◆ **Task directions**
Would you filter the listing below so that only lines with the word "Given" remain?

- - - - -

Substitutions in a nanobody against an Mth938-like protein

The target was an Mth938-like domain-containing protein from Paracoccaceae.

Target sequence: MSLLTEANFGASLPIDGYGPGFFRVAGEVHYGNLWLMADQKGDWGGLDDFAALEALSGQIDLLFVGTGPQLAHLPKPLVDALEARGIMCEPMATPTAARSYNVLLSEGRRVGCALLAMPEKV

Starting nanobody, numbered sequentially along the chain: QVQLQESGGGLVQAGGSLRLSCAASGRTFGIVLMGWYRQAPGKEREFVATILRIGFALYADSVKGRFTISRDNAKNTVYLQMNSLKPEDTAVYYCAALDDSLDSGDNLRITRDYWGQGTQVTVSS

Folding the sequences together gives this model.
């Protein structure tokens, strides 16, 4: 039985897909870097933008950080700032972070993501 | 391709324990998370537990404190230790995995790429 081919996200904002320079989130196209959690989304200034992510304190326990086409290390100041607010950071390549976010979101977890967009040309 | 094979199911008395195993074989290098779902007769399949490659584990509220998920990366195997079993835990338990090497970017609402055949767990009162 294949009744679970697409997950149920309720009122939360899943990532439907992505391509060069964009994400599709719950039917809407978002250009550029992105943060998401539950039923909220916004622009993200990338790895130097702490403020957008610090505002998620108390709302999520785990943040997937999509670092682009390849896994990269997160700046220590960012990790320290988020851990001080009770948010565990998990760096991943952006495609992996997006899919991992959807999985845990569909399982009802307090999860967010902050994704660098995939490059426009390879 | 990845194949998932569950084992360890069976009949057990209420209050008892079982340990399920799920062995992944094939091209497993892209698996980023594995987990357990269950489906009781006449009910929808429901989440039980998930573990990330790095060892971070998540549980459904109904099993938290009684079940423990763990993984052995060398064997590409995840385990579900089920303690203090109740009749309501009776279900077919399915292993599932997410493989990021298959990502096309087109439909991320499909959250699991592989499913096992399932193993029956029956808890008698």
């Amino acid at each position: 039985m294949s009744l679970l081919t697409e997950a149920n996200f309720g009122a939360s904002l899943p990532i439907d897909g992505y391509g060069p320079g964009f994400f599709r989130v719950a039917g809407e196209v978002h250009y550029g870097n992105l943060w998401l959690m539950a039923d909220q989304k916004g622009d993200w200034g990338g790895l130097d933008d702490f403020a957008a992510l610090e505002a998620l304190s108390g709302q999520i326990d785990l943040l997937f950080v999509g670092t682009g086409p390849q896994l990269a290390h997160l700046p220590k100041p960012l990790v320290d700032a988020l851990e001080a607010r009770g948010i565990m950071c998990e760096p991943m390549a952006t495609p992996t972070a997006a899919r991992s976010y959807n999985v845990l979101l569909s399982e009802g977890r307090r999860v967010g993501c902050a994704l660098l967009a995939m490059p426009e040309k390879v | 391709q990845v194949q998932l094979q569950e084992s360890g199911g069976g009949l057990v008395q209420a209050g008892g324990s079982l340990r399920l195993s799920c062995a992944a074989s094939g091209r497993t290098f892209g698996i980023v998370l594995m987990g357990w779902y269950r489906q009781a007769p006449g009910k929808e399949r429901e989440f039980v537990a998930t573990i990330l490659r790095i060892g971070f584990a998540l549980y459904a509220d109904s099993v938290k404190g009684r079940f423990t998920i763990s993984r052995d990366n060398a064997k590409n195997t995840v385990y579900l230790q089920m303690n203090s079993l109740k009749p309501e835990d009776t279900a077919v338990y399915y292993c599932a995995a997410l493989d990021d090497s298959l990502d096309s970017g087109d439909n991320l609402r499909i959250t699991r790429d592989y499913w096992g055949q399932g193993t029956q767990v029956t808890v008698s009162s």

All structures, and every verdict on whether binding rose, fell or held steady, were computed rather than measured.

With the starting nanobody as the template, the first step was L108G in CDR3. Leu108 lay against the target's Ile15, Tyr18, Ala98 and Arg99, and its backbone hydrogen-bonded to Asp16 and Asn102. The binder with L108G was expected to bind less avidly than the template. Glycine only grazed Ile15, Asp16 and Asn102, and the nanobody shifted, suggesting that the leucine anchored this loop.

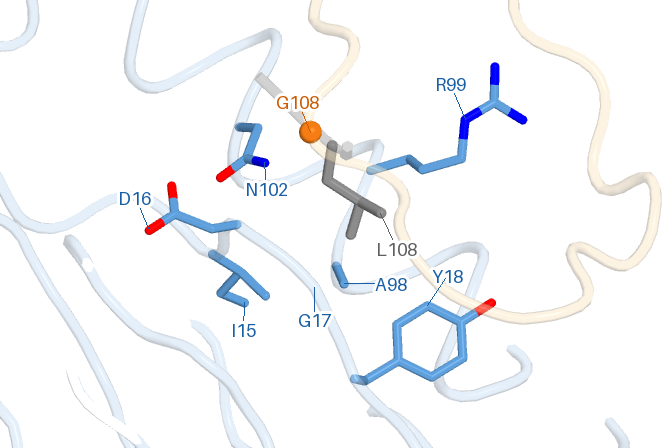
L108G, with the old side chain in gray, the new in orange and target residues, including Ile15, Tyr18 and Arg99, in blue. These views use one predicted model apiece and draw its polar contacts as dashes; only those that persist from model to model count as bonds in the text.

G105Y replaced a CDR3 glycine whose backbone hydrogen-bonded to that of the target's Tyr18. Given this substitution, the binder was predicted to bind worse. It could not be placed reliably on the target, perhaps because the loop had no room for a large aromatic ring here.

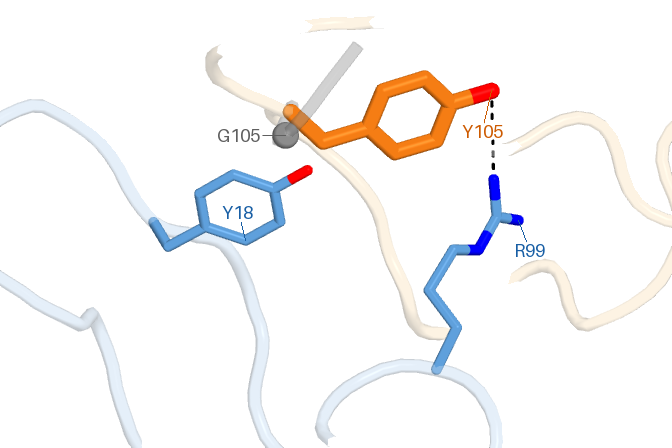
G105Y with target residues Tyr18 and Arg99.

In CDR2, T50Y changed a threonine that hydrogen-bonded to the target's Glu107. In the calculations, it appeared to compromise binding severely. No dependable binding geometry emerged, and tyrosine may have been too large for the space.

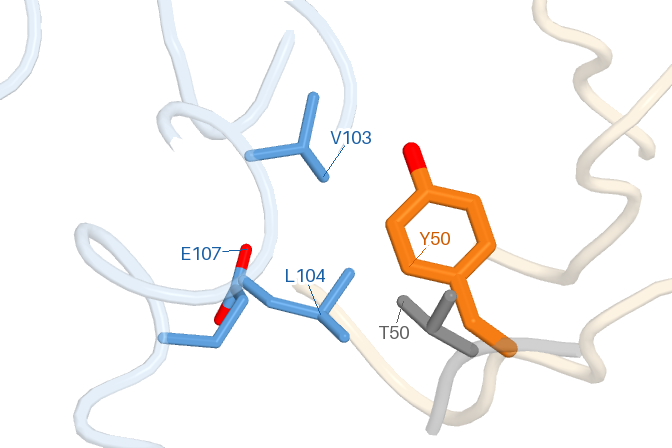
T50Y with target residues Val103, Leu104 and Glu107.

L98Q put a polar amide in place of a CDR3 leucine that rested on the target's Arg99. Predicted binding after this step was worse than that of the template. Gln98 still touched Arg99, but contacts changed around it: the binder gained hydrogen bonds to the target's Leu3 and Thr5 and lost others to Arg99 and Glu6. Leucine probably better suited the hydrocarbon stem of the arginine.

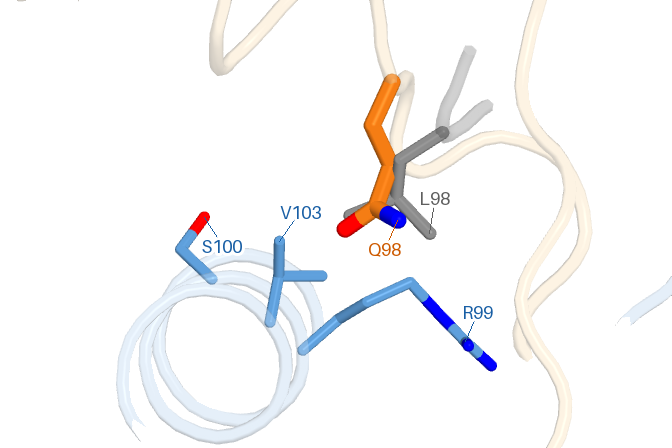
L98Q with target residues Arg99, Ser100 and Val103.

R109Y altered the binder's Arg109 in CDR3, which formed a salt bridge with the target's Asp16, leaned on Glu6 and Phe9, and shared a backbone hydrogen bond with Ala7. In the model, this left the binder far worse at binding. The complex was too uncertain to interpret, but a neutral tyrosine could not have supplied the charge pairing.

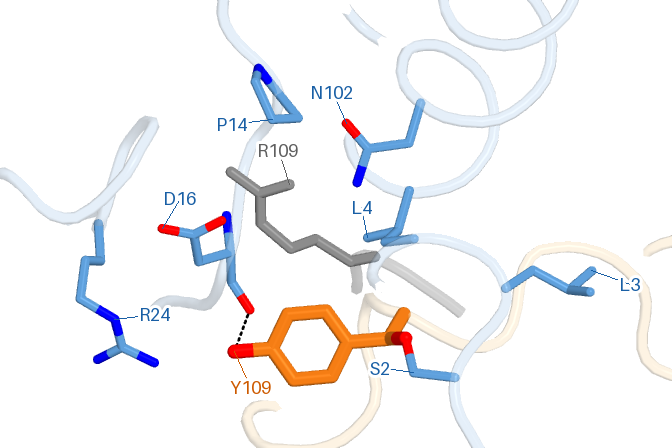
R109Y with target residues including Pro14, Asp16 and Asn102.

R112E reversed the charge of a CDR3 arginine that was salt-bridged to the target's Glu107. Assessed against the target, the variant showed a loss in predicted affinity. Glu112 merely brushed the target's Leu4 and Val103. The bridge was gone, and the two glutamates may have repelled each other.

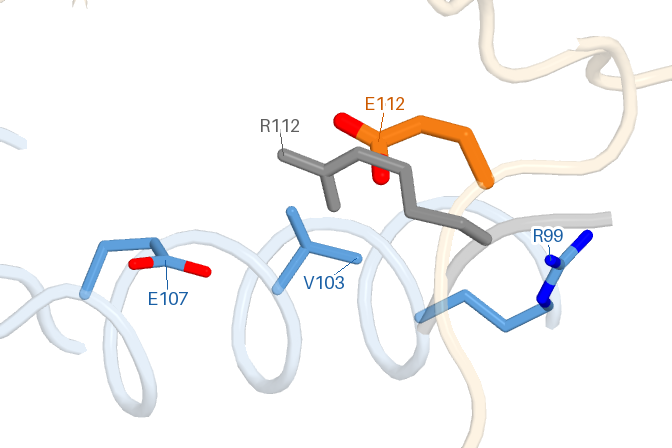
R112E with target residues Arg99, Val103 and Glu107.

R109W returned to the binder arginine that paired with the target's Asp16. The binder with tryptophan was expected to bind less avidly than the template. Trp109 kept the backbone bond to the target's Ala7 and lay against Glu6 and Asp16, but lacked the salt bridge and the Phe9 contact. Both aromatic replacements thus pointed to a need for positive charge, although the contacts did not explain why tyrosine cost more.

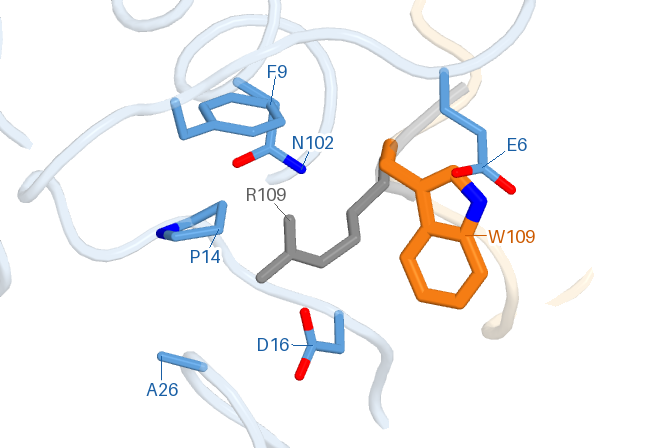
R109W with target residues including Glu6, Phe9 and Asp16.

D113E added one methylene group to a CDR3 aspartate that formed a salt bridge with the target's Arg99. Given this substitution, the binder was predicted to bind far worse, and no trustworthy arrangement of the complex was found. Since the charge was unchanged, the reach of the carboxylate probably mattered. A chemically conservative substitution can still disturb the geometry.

- - - - -

◆ **Output of the exercise**
G105Y replaced a CDR3 glycine whose backbone hydrogen-bonded to that of the target's Tyr18. Given this substitution, the binder was predicted to bind worse. It could not be placed reliably on the target, perhaps because the loop had no room for a large aromatic ring here.
D113E added one methylene group to a CDR3 aspartate that formed a salt bridge with the target's Arg99. Given this substitution, the binder was predicted to bind far worse, and no trustworthy arrangement of the complex was found. Since the charge was unchanged, the reach of the carboxylate probably mattered. A chemically conservative substitution can still disturb the geometry.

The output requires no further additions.